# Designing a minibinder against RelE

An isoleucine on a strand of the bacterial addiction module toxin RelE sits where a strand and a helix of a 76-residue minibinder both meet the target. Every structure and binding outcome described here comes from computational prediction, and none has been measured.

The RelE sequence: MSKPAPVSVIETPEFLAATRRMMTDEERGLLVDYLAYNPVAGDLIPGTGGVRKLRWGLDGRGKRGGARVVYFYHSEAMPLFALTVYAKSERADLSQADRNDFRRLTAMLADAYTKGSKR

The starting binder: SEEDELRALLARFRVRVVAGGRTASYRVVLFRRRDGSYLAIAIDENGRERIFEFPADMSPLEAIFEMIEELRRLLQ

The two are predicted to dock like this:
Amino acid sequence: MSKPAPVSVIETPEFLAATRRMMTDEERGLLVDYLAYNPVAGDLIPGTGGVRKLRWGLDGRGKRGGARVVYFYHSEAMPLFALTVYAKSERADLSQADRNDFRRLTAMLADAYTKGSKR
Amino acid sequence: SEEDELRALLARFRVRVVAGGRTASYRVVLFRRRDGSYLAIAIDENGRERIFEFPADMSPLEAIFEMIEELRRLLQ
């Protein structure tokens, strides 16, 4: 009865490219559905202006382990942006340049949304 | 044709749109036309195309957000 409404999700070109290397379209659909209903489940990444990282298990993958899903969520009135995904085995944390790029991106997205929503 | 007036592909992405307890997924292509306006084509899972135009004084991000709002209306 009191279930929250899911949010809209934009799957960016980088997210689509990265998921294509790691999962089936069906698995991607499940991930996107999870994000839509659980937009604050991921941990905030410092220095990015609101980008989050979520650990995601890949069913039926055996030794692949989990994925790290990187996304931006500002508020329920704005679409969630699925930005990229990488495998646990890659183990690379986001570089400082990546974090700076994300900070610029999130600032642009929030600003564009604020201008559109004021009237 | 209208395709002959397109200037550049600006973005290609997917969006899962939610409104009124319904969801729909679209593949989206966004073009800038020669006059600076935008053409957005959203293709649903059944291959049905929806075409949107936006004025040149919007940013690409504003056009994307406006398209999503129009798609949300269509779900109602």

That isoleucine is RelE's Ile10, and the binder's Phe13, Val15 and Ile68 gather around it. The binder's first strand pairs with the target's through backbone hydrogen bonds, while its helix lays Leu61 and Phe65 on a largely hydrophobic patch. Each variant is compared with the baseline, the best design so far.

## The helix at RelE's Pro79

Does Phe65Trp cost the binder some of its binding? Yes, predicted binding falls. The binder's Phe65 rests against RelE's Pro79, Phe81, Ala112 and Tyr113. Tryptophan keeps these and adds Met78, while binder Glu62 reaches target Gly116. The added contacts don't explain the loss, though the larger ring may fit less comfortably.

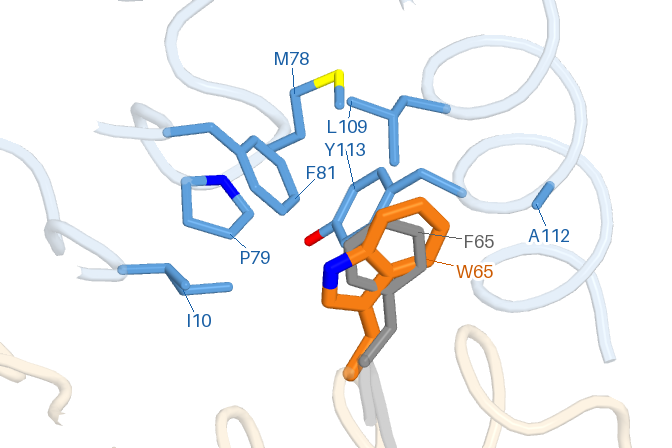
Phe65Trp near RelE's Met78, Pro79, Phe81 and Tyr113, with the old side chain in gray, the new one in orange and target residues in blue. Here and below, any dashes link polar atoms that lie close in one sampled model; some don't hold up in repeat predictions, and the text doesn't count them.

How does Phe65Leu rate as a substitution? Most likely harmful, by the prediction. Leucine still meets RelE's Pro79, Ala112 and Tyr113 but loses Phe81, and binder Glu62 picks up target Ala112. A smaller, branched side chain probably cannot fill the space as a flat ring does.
☆ ☆ ☆ ☆ ☆
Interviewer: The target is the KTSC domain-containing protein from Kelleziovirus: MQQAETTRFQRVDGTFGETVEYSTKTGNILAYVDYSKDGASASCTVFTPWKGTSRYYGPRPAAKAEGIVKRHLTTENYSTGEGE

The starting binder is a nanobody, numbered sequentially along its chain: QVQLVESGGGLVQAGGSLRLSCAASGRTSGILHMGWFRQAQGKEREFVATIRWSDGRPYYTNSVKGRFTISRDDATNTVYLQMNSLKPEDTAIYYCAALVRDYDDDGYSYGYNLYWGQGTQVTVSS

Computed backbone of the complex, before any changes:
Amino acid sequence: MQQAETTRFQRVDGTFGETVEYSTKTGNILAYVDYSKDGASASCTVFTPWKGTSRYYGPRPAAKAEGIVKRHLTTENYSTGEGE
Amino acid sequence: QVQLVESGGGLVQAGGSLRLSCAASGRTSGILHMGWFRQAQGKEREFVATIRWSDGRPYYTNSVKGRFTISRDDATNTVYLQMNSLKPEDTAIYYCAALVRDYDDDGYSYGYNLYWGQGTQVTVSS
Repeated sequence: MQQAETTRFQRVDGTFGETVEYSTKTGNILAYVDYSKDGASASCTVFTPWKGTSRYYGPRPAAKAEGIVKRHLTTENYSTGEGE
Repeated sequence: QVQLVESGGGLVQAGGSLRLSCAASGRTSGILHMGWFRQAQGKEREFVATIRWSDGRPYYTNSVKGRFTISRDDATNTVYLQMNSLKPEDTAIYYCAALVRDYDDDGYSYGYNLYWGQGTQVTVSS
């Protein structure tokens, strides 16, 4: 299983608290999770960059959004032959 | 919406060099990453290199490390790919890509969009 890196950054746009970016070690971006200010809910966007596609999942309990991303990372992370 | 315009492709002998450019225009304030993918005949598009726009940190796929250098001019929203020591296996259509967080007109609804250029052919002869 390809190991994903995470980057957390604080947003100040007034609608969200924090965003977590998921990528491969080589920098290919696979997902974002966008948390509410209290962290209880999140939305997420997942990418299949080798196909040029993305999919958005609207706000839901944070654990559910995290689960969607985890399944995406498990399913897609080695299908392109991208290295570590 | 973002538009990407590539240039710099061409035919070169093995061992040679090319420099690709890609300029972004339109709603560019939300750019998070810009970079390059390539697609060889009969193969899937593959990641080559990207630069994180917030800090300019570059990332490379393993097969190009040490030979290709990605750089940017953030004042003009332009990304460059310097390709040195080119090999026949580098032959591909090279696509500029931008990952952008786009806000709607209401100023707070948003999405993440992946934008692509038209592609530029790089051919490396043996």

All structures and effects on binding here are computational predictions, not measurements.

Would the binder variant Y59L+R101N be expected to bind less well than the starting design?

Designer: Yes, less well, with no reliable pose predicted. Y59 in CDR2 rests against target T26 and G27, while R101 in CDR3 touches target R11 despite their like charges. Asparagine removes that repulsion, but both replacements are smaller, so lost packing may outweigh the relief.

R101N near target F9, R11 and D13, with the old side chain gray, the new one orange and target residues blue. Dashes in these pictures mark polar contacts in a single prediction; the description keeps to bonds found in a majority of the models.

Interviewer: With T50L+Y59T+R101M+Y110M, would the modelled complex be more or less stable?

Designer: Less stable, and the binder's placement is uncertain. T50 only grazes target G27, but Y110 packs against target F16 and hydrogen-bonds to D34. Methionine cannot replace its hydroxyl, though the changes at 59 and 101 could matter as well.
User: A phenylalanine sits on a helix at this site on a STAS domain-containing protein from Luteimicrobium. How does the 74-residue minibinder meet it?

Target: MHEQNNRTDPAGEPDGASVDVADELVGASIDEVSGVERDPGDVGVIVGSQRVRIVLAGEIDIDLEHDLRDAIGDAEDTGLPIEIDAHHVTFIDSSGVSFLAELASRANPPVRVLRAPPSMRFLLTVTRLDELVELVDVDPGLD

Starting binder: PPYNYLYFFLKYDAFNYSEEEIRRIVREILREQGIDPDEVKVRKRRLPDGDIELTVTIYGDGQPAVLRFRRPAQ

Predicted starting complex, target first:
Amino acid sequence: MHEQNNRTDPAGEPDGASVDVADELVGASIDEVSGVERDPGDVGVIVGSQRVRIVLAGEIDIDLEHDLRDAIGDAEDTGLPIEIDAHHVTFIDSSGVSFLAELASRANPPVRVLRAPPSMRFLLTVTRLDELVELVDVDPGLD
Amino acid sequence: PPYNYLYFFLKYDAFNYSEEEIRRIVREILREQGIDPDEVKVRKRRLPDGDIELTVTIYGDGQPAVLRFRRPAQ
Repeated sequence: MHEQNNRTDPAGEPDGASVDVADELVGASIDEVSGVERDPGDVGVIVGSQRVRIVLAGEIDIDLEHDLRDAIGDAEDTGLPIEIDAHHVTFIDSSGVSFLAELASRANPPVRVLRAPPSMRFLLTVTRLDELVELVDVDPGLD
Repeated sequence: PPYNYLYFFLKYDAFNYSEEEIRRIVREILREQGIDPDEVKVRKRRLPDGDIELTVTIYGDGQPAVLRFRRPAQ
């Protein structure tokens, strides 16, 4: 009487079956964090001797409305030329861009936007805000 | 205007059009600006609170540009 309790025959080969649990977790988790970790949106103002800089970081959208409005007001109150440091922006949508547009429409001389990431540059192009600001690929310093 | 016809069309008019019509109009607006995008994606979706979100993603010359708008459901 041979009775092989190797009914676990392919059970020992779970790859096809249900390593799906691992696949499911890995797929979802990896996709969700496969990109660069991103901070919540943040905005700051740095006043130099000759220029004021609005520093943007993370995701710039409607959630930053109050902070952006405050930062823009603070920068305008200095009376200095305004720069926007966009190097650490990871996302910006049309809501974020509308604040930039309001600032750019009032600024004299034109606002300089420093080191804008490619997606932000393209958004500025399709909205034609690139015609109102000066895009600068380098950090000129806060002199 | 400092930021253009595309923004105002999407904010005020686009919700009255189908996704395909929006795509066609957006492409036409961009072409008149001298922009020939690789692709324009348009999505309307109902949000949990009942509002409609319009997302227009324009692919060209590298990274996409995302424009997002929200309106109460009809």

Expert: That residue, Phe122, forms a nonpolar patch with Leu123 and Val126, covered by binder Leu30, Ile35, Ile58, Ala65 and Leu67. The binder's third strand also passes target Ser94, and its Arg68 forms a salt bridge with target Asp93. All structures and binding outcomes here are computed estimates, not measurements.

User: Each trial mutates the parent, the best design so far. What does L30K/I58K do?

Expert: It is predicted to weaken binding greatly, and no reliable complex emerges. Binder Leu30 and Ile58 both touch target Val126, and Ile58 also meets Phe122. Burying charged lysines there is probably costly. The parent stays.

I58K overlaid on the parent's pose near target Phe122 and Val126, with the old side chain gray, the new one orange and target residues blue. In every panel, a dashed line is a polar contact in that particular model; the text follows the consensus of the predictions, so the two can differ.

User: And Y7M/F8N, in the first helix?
☆ ☆ ☆ ☆ ☆
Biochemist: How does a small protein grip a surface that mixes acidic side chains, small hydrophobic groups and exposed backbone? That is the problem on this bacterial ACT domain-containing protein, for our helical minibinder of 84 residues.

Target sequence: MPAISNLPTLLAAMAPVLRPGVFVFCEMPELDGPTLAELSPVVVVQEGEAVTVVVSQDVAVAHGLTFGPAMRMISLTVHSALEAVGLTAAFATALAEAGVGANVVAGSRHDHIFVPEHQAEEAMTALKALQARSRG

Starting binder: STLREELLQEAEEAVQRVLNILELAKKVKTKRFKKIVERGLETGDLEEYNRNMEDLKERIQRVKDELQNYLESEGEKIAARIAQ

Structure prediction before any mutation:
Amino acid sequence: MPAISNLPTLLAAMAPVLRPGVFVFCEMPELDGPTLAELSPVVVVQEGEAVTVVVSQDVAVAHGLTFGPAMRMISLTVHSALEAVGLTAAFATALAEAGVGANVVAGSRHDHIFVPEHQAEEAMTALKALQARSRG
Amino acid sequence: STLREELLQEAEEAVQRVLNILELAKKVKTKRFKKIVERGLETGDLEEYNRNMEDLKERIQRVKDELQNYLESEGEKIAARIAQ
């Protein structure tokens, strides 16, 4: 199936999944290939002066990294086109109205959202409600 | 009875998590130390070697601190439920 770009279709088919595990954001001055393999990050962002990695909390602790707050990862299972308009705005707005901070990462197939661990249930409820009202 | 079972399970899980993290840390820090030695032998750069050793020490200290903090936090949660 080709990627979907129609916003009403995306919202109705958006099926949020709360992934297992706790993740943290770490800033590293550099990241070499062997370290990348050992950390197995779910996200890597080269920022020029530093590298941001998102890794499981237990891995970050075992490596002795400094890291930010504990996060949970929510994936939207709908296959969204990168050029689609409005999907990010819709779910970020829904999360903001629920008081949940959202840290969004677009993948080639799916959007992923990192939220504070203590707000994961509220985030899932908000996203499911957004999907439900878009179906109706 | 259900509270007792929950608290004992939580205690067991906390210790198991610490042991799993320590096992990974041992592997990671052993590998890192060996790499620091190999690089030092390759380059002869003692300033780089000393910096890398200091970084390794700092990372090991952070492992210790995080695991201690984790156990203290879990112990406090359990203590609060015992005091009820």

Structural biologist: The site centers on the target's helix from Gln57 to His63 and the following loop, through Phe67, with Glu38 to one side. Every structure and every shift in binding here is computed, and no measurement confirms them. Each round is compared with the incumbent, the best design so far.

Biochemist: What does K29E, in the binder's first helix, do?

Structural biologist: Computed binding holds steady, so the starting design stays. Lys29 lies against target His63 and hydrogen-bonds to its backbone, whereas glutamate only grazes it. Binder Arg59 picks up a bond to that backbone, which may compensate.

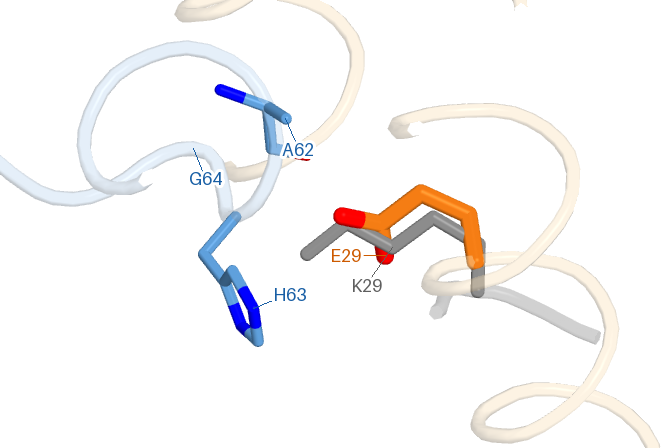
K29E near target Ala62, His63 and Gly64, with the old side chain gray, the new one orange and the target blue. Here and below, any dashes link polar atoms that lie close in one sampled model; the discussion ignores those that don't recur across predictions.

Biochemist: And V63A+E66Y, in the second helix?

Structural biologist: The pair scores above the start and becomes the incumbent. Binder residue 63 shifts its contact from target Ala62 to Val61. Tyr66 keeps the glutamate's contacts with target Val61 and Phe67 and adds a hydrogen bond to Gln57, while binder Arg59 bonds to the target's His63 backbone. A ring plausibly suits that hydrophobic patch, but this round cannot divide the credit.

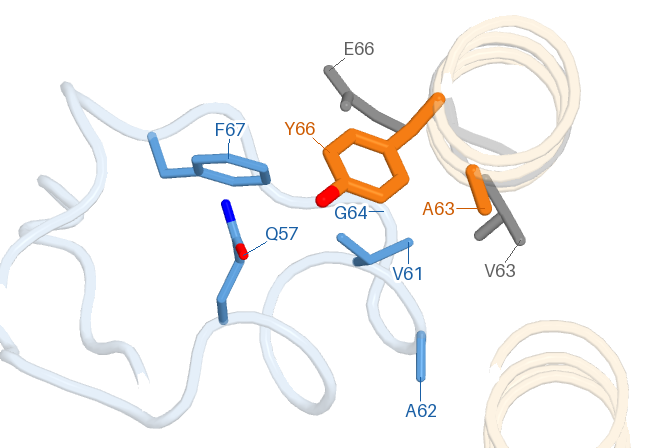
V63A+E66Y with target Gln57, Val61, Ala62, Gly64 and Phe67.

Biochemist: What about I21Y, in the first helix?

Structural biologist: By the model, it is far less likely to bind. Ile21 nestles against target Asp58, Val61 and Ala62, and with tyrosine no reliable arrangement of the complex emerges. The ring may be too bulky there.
☆ ☆ ☆ ☆ ☆
* [The problem]: Write down exactly the span of lines above from the one containing "I58K overlaid on" to the one containing "User: And Y7M/F8N, in the first helix?", both ends included.

* [Your response]:
I58K overlaid on the parent's pose near target Phe122 and Val126, with the old side chain gray, the new one orange and target residues blue. In every panel, a dashed line is a polar contact in that particular model; the text follows the consensus of the predictions, so the two can differ.

User: And Y7M/F8N, in the first helix?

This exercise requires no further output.